By Priya Ghosh | FR & MIS Officer
Calcutta Rescue is working on Vermicomposting
Calcutta Rescue has started a pilot project using the humble earthworm to tackle waste and generate employment. Vermicomposting uses worms to turn things like food waste and bedding materials into fertiliser. Slum areas are generally unclean. There are dingy alleys, and narrow spaces, animals roam around, and garbage is dumped anywhere. The waste collection system does not operate. And, due to the pandemic, people in urban slum areas, many of the labourers, have lost work. So Calcutta Rescue decided to plan something that will reduce waste and also provide employment to the slum dwellers. Slum dwellers working on the project will collect waste from nearby cowshed, water hyacinths (an invasive weed) from nearby canals, and waste from local vegetable markets. Currently, these things are being dumped into drains creating blockages that encourage the breeding of mosquitoes and pollute the environment. This project is funded by The Calcutta Electric Supply Corporation Limited (CESC). Calcutta Rescue has built rooms where the composting will take place and is running talks with local people so they understand what the project is for and how it will help them.Firstly the waste materials are collected, then comes a decomposing process where it rots down for a few days. Then it is put inside the composting pits with earthworms where the compost will be created. The whole process takes 40-45 days. Presently 2 female staff have been recruited and 1 male staff will be recruited very soon. If the initial intervention is successful there is plan to make it a long-term project.
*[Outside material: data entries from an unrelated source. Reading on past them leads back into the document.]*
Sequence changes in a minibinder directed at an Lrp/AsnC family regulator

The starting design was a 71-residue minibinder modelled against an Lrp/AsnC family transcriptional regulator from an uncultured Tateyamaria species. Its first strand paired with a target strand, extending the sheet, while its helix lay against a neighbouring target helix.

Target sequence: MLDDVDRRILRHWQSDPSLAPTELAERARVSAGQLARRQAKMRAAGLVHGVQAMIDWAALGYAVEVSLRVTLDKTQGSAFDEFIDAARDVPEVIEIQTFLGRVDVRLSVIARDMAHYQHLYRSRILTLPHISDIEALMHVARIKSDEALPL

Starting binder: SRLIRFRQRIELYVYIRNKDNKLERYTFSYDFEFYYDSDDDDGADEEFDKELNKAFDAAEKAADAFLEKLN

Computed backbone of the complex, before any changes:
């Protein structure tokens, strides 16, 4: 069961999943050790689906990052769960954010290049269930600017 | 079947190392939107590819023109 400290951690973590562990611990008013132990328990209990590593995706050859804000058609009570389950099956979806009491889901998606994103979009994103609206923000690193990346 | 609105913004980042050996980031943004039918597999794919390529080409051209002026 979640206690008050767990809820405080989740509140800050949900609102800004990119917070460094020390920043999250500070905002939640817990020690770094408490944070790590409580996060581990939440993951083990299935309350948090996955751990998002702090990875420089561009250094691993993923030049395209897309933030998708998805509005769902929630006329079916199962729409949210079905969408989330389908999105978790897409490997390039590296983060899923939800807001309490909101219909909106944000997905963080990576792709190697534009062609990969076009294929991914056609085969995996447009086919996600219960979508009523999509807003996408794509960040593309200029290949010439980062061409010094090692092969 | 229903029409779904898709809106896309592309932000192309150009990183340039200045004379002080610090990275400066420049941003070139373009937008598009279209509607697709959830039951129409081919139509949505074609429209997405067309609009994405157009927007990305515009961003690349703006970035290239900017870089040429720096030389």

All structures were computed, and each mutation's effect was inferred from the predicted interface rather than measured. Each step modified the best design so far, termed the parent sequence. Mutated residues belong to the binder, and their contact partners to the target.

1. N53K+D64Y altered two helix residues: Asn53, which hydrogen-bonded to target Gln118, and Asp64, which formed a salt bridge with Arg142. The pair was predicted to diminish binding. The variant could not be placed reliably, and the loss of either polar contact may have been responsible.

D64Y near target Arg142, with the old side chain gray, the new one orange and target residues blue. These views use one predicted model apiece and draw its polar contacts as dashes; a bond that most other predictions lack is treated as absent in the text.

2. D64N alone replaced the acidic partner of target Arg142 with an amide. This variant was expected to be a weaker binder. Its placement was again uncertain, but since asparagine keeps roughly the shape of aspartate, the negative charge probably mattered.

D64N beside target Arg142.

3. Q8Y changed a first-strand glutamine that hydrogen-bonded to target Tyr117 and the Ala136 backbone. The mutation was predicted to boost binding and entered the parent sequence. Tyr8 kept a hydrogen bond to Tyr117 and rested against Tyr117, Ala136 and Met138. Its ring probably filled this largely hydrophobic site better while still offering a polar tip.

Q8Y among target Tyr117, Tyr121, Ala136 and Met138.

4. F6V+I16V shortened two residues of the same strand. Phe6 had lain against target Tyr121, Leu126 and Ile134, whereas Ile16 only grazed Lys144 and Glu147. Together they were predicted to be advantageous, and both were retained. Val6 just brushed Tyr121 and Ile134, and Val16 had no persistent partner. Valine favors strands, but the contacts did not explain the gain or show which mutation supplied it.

Gender Equality Survey at Calcutta Rescue Promotes Awareness among boys
Boys at Calcutta Rescue’s education centres have started receiving targeted gender-equality training to help them break the patterns of sexism, domestic abuse and gender-based violence that are endemic in the slum communities where they live.
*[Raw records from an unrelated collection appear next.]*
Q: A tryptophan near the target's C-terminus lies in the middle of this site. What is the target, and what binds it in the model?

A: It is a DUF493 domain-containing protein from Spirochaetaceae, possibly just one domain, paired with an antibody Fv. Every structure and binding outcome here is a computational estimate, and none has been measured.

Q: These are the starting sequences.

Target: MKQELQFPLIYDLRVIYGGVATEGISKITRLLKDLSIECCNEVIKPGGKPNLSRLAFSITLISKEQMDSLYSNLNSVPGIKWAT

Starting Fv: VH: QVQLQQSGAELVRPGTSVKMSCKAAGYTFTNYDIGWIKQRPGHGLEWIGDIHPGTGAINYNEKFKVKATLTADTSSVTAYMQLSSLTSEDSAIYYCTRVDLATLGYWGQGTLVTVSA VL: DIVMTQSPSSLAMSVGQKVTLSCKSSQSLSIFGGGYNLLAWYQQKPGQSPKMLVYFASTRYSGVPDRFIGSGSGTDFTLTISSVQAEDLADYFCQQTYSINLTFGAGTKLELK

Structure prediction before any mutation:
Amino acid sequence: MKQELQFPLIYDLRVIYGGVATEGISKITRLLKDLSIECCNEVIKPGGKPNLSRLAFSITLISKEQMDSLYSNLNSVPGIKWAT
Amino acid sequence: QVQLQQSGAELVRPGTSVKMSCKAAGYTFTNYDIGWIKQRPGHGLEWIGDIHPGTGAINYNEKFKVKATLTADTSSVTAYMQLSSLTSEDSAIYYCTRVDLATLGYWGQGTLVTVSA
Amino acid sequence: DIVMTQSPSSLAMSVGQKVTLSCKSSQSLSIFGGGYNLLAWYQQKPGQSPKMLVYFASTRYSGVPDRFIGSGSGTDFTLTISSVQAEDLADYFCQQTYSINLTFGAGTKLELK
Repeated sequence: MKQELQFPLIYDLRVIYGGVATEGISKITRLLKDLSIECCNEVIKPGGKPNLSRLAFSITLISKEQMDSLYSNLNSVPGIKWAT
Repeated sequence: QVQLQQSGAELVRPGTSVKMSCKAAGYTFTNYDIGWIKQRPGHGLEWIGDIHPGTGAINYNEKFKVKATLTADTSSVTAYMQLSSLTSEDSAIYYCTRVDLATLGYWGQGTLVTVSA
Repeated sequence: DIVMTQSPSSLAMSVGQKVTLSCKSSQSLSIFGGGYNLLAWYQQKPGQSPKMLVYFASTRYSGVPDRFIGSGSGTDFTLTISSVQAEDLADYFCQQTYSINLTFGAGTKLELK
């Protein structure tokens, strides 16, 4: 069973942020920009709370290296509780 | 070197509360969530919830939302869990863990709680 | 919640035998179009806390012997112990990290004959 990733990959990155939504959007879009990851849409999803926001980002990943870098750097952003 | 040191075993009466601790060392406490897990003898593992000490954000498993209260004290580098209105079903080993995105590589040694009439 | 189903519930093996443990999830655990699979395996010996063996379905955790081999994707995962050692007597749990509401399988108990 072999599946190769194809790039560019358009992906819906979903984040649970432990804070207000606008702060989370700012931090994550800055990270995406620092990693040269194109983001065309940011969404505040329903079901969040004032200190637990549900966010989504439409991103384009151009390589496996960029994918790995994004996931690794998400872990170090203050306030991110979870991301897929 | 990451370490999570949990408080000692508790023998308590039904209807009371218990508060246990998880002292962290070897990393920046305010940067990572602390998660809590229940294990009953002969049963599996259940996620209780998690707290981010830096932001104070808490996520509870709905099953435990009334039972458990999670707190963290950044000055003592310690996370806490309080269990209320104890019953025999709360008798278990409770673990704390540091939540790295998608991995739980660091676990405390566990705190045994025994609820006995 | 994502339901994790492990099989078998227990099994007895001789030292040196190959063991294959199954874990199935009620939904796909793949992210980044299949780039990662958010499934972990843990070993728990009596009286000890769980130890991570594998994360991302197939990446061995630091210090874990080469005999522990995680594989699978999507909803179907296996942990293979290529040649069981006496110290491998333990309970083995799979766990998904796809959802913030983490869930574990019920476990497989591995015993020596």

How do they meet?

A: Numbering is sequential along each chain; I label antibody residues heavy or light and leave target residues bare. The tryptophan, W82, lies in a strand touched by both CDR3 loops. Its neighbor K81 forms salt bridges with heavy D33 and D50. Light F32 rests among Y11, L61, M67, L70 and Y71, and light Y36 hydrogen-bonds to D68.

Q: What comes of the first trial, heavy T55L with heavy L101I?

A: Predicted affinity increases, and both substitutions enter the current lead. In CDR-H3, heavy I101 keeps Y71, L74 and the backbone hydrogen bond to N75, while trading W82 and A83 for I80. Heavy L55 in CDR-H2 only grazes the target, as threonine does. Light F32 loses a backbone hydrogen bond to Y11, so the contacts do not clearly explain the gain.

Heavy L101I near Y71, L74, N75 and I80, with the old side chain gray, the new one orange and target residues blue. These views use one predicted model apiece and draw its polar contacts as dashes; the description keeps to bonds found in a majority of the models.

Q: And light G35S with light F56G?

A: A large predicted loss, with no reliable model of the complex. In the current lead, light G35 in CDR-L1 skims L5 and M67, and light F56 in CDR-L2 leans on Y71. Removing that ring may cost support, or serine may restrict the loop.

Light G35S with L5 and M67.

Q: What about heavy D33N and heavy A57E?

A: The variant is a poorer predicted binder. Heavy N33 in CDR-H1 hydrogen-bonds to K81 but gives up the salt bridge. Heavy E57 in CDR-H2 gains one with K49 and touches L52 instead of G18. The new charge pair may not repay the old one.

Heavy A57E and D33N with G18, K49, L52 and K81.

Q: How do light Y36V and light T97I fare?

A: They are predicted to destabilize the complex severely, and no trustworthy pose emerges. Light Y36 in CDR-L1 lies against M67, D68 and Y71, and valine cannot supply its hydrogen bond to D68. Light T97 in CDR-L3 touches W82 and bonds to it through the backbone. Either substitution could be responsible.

A Boy's Club has been set up with funding from the Cloverleaf Foundation in the The Netherlands, where 160 male students aged around 10 to 20 are getting the chance to explore and learn about these difficult issues.
Calcutta Rescue has employed a male social worker to deliver the programme. He said, "It is better for the boys to have a man before them discussing social problems. If I explain to them that boys can cry too, for instance, it is easier for them to relate because I express a man's perspective.”